ASKED AND UNANSWERED:
Is that a business office or a lifeguard-changing room at MLK Park in Freeport? Come on, who’d install a camera just to watch people type?…Does a transvestite robber really need to wear a disguise? Folks at C&R Stationery in Lynbrook are still wondering…Agony or Ecstasy at the Phish concert? What made Luke Duplessis do a swan dive from the upper tier at the Nikon at Jones Beach Theater?…A nun with a gun? After her bad-habit display in “Machete,” what role is next in the typecasting of Lindsay Lohan? Family therapist? Abstinence counselor?…Why did someone steal a woman’s body from St. Charles Cemetery in East Farmingdale? After 12 years in the ground, it couldn’t be a beauty thing…Matthew Ireland, 16, was arrested in Mattituck for drunk-driving at 4 o’clock in the morning. What? His 14-year-old passenger gets no credit for using a designated driver?…Not that they deserve to be a robbed at gunpoint, of course – but what were all those people doing in a Valley Stream garage at 1:30 in the morning? A moonlit oil change?….After being so tight-fisted with big-thinking Lighthouse developer Charles Wang, now Ed Mangano wanted to use taxpayer-financed bonds to renovate the Nassau Coliseum?…Why shouldn’t Central Time Zone rock the house at Fuzzy’s in Jamaica? Who cares that the guys have straight jobs now or that the band hasn’t performed in 15 years? Haven’t you heard? Rock-’n’-roll never dies!
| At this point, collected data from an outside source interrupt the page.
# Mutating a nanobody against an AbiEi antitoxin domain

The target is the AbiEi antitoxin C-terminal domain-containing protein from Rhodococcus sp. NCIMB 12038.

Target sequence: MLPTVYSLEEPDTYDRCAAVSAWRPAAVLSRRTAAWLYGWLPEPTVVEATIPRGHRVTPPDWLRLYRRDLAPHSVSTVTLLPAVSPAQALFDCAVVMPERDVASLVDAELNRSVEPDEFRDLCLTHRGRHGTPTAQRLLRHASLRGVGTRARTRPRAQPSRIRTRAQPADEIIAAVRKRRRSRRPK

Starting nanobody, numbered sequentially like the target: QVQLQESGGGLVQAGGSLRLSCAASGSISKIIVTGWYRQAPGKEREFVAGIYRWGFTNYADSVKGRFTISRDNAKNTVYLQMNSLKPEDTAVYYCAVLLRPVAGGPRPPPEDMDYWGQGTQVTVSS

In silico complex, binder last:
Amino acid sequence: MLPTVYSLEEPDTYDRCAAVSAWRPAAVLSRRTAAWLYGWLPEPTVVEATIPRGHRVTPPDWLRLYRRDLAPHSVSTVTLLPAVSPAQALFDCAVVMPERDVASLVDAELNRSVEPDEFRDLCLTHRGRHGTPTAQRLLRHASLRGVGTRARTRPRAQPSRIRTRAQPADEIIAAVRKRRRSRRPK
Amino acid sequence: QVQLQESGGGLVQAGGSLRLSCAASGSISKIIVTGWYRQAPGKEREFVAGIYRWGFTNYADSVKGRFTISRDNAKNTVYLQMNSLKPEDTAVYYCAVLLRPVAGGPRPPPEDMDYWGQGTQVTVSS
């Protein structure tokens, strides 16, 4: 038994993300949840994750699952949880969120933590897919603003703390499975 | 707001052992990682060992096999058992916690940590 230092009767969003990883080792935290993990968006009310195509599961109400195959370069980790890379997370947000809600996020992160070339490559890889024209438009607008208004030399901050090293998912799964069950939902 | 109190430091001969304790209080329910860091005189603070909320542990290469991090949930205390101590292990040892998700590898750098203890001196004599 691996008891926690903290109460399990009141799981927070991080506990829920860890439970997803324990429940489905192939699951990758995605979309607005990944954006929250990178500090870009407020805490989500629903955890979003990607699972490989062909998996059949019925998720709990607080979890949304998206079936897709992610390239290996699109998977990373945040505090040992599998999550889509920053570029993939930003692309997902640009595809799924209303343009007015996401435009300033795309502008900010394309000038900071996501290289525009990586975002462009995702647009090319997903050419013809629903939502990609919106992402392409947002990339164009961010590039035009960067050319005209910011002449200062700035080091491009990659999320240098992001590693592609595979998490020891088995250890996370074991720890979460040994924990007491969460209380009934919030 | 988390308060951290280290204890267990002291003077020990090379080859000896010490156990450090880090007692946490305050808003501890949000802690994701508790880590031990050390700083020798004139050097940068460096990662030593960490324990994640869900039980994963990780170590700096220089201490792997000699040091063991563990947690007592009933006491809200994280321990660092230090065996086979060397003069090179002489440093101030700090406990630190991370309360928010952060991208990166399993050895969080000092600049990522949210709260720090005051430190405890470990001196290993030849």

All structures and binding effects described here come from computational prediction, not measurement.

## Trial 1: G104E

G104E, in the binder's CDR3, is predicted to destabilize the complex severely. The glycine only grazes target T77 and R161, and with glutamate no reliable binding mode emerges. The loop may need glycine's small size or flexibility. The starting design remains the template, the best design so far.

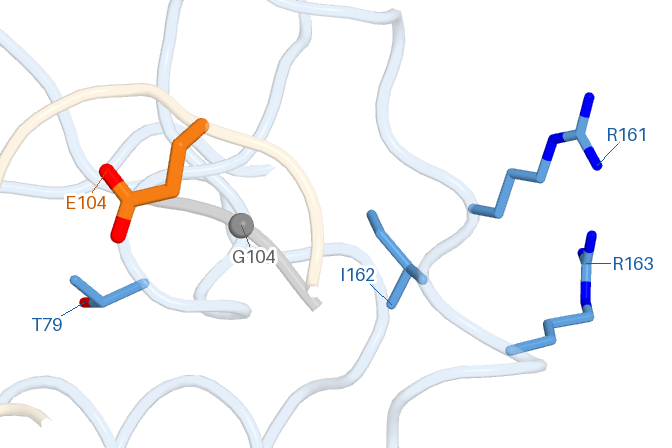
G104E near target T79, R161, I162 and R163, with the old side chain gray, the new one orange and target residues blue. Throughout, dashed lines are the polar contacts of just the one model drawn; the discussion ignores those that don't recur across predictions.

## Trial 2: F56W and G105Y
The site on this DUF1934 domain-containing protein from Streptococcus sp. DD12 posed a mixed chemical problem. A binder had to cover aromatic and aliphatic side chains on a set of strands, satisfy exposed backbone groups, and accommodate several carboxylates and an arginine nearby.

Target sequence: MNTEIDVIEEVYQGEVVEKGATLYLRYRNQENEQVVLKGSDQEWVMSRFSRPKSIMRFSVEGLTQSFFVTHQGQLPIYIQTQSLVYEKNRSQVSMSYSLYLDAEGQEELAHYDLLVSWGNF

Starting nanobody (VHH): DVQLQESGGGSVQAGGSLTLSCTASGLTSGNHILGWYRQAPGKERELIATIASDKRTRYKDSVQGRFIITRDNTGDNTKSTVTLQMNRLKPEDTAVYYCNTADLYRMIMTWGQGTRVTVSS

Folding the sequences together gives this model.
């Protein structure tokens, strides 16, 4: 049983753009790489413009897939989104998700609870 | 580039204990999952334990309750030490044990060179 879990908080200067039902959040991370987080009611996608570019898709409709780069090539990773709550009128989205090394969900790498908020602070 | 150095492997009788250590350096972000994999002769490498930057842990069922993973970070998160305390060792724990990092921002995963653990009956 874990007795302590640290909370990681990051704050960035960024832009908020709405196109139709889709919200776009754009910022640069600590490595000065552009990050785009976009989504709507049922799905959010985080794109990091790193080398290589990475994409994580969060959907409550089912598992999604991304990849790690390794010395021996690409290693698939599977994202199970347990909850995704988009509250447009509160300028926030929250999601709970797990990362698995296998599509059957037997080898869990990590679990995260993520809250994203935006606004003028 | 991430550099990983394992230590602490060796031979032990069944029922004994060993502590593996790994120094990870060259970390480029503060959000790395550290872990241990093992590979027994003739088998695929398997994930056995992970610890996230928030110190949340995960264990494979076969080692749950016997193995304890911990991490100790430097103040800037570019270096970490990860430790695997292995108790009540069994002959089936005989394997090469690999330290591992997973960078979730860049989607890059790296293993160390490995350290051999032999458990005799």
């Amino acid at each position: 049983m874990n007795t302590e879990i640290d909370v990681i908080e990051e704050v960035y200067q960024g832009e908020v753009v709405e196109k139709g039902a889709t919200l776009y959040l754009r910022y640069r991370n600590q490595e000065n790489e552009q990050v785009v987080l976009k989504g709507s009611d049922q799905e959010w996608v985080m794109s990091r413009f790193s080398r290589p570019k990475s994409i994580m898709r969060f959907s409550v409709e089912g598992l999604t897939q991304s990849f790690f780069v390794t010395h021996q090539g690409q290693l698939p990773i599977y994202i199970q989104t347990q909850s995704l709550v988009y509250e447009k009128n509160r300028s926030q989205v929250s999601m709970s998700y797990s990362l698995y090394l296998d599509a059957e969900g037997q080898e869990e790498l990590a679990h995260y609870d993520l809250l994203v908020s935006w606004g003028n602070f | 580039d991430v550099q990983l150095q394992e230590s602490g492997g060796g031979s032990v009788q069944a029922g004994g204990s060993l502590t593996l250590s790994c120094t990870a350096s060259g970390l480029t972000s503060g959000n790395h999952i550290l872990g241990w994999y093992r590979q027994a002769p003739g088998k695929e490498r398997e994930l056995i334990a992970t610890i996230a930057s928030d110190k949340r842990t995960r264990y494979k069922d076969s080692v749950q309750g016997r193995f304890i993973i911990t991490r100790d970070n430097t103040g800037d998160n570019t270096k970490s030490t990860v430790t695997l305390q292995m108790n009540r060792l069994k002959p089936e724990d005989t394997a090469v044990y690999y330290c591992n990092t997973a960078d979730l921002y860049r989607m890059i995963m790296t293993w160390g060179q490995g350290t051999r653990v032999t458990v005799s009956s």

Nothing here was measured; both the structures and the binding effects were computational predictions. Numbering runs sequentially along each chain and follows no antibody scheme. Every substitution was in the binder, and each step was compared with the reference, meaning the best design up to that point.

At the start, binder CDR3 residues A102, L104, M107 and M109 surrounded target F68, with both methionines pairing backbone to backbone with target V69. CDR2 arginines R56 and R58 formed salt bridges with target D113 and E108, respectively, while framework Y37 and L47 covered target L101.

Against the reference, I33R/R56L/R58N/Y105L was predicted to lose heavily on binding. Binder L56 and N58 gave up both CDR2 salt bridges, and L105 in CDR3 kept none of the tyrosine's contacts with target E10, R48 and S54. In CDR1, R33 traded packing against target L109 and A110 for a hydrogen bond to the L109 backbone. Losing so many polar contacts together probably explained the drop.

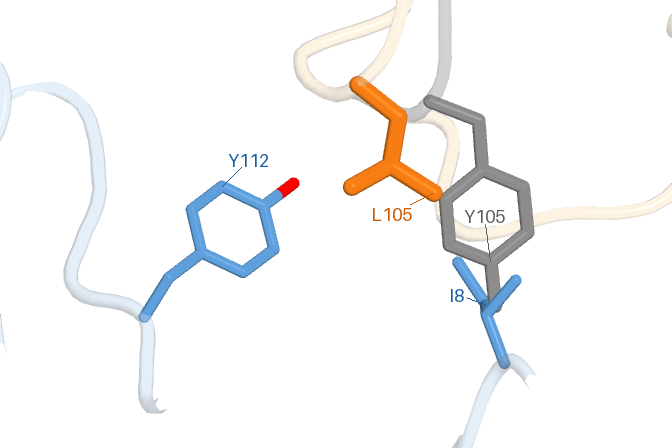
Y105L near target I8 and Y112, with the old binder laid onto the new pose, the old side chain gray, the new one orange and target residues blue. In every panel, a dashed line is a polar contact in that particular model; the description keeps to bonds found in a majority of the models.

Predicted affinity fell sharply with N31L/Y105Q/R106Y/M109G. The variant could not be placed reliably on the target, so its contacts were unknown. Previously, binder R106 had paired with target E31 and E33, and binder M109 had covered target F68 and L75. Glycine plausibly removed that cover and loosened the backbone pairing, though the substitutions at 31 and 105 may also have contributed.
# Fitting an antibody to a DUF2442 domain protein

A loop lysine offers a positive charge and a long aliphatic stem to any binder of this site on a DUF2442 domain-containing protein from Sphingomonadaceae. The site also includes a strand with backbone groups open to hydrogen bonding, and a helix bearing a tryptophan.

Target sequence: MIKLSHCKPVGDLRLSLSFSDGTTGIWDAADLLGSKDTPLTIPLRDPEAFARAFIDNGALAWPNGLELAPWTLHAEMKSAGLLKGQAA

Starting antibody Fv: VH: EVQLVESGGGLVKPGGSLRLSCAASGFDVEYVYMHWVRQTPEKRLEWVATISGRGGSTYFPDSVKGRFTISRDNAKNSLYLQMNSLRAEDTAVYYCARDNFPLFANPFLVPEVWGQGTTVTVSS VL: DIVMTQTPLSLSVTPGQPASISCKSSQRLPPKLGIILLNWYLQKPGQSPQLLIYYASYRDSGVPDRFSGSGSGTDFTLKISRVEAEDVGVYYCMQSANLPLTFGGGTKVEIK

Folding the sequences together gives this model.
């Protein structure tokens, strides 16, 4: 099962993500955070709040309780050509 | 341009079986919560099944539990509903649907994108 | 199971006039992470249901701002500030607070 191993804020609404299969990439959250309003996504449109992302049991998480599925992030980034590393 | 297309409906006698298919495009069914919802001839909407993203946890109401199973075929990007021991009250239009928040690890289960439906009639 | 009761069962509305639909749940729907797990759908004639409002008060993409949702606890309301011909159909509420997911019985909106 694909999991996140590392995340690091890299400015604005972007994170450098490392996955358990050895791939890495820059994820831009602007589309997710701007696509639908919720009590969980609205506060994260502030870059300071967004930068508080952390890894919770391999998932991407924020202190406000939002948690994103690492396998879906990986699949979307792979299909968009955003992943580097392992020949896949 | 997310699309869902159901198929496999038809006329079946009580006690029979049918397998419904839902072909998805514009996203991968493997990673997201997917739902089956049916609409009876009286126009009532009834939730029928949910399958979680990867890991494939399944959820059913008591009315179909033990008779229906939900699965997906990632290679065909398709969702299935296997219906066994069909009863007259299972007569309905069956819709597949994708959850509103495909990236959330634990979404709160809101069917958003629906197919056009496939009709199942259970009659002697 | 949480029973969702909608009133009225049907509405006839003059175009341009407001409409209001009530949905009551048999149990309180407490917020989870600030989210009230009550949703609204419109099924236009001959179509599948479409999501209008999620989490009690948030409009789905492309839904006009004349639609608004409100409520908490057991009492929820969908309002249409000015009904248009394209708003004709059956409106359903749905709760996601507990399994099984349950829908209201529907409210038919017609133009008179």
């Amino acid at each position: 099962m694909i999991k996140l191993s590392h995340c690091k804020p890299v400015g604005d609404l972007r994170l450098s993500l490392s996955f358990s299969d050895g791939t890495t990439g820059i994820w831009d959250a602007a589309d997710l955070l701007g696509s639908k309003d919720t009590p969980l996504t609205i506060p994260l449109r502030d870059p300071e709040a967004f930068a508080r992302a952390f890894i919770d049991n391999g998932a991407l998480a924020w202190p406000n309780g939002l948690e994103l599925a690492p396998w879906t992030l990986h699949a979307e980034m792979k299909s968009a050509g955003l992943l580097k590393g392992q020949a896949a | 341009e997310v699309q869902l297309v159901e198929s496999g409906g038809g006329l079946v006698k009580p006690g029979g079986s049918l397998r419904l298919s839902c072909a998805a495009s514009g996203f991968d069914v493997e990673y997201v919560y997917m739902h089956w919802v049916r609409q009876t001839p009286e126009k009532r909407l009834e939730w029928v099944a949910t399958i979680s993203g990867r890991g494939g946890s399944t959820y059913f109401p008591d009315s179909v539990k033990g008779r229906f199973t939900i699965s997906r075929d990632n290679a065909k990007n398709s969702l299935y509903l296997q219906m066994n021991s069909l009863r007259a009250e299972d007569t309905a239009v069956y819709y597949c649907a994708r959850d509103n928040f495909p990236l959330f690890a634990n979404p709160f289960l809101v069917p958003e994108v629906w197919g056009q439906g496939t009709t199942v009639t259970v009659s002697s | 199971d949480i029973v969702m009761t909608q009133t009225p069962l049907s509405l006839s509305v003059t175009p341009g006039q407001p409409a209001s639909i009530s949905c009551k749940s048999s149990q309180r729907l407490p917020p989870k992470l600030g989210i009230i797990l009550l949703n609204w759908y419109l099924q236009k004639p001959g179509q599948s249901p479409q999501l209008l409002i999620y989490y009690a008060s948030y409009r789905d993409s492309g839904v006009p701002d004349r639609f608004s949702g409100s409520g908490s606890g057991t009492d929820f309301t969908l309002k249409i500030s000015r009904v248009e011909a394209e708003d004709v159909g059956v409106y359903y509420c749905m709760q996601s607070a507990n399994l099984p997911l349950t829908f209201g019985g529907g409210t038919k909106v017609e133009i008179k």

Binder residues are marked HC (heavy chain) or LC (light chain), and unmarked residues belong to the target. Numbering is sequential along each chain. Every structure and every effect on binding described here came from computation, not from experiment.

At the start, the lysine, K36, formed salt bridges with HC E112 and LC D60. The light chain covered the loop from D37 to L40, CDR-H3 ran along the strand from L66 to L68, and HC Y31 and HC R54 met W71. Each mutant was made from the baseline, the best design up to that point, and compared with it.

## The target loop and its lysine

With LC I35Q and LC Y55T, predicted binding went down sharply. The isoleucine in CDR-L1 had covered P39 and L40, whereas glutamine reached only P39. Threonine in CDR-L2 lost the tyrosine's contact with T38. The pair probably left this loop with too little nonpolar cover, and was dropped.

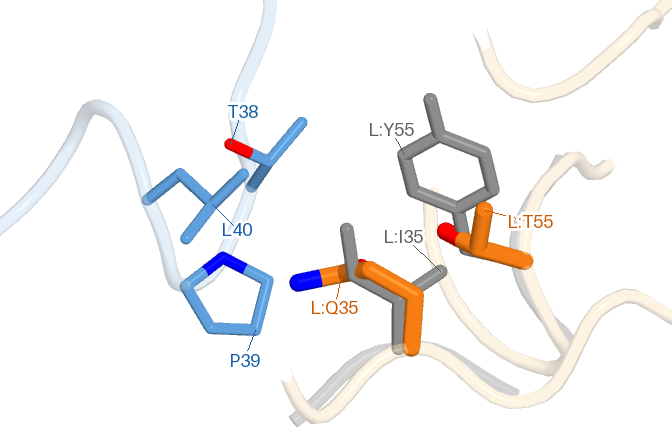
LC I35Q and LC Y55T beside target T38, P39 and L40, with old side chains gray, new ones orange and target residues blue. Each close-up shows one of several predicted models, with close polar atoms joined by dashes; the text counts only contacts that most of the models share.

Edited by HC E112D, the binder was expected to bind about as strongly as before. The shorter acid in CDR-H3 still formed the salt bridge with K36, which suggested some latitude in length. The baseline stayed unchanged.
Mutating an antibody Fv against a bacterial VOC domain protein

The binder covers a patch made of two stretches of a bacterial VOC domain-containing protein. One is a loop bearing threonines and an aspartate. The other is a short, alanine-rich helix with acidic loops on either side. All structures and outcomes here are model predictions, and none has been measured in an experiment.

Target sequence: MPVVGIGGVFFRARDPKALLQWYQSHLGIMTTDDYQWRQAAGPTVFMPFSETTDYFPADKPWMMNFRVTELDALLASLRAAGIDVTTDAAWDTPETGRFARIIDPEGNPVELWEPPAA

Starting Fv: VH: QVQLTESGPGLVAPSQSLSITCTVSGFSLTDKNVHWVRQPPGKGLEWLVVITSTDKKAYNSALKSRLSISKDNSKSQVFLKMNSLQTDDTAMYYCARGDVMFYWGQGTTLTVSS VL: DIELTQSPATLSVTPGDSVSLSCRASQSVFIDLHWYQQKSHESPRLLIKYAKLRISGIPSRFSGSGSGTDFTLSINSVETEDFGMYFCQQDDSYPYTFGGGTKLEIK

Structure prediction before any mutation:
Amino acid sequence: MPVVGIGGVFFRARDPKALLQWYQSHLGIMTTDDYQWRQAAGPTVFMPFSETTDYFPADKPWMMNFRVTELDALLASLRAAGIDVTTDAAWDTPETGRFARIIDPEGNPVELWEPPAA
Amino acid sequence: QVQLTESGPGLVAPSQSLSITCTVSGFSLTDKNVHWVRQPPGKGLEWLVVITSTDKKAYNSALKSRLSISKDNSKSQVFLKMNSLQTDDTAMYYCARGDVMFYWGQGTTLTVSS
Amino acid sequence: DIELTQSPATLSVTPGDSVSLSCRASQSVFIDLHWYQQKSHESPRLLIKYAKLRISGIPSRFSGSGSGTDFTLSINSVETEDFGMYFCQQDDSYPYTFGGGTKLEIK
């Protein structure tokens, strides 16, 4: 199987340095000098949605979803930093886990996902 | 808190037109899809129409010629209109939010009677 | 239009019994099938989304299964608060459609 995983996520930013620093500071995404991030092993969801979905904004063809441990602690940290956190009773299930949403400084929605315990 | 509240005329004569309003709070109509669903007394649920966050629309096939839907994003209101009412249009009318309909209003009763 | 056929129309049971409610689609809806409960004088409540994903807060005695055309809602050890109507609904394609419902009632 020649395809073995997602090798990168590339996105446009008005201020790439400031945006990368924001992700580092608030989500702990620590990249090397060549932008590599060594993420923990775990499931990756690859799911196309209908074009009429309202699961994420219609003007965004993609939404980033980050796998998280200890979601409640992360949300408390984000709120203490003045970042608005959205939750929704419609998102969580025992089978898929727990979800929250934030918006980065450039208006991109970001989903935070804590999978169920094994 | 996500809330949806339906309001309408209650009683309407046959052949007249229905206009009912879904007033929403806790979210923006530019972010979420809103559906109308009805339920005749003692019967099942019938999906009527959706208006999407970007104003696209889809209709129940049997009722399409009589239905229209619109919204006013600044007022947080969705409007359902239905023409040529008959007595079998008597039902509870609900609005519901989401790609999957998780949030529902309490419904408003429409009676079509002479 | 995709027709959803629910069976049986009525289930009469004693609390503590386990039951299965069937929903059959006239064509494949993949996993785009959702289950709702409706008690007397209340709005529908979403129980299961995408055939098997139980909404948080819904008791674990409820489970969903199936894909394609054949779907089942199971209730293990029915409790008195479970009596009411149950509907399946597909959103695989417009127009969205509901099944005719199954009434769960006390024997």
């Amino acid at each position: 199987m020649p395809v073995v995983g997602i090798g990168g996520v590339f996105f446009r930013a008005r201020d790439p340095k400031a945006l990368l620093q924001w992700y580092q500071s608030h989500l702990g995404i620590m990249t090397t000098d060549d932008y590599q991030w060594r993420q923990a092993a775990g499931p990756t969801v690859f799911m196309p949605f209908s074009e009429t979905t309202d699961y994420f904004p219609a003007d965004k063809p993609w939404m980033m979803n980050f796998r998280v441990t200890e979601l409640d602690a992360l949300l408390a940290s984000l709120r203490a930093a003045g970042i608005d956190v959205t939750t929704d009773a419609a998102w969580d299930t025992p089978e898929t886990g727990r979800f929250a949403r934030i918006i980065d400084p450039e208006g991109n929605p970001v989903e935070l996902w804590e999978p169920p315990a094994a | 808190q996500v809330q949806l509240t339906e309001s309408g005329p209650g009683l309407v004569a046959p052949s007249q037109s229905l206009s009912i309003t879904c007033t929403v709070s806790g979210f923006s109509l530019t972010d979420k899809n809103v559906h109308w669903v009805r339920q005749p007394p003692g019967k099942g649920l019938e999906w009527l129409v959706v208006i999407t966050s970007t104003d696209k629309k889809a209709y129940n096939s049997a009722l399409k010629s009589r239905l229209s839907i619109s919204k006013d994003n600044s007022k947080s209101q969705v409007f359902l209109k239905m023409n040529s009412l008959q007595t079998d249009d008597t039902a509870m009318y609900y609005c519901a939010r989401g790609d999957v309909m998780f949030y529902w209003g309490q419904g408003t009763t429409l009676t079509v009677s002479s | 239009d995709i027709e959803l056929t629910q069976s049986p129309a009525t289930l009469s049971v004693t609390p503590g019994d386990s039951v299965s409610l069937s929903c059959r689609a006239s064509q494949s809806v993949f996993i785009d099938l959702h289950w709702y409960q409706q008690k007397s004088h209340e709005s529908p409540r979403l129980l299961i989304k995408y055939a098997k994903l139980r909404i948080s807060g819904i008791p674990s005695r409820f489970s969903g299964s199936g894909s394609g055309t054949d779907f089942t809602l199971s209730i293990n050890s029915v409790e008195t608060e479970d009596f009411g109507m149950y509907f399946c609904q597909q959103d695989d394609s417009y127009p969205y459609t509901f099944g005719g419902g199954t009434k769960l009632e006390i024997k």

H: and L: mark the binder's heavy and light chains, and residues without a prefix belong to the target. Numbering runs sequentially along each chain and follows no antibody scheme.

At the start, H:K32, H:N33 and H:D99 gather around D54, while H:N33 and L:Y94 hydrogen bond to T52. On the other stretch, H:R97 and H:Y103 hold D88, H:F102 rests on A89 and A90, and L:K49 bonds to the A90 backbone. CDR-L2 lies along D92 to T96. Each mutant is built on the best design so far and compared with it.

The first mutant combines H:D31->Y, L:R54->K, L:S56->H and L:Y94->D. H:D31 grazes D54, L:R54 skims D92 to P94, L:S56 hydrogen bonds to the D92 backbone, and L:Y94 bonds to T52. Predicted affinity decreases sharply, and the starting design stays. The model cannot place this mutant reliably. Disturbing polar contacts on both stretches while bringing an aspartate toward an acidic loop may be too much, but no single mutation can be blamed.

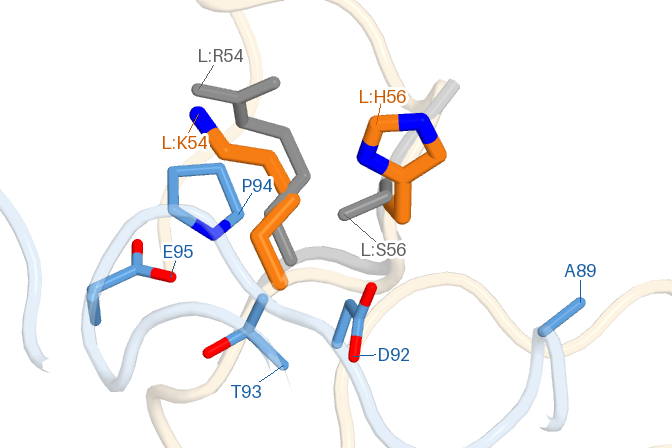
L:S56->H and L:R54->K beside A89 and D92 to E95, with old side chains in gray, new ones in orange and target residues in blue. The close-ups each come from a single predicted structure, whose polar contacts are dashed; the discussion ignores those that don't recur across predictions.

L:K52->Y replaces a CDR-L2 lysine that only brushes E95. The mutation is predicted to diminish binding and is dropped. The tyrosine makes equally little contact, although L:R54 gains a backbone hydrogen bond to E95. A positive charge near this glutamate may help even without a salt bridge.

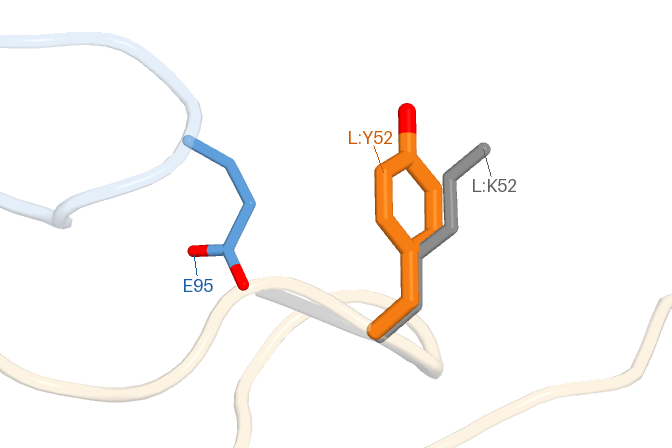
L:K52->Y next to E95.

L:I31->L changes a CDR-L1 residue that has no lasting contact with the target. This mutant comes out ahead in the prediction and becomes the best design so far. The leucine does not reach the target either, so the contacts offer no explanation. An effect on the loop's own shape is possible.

ELLIS’ LONG ISLANDERS OF THE WEEK
LIRR RIDERS
Weeks like these remind us: Life would be a whole lot tougher around here without the Long Island Rail Road. Monday evening’s meltdown certainly proved that. Then, we were forced to learn the lesson over and over again. When one day turned into five – and service only inched back to life – it was the riders who rose to the unhappy occasion. Not by choice, we coped. Shrewdly. Tolerantly. With far more aplomb than any had a right to expect. It was a mess. We survived. It must never happen again.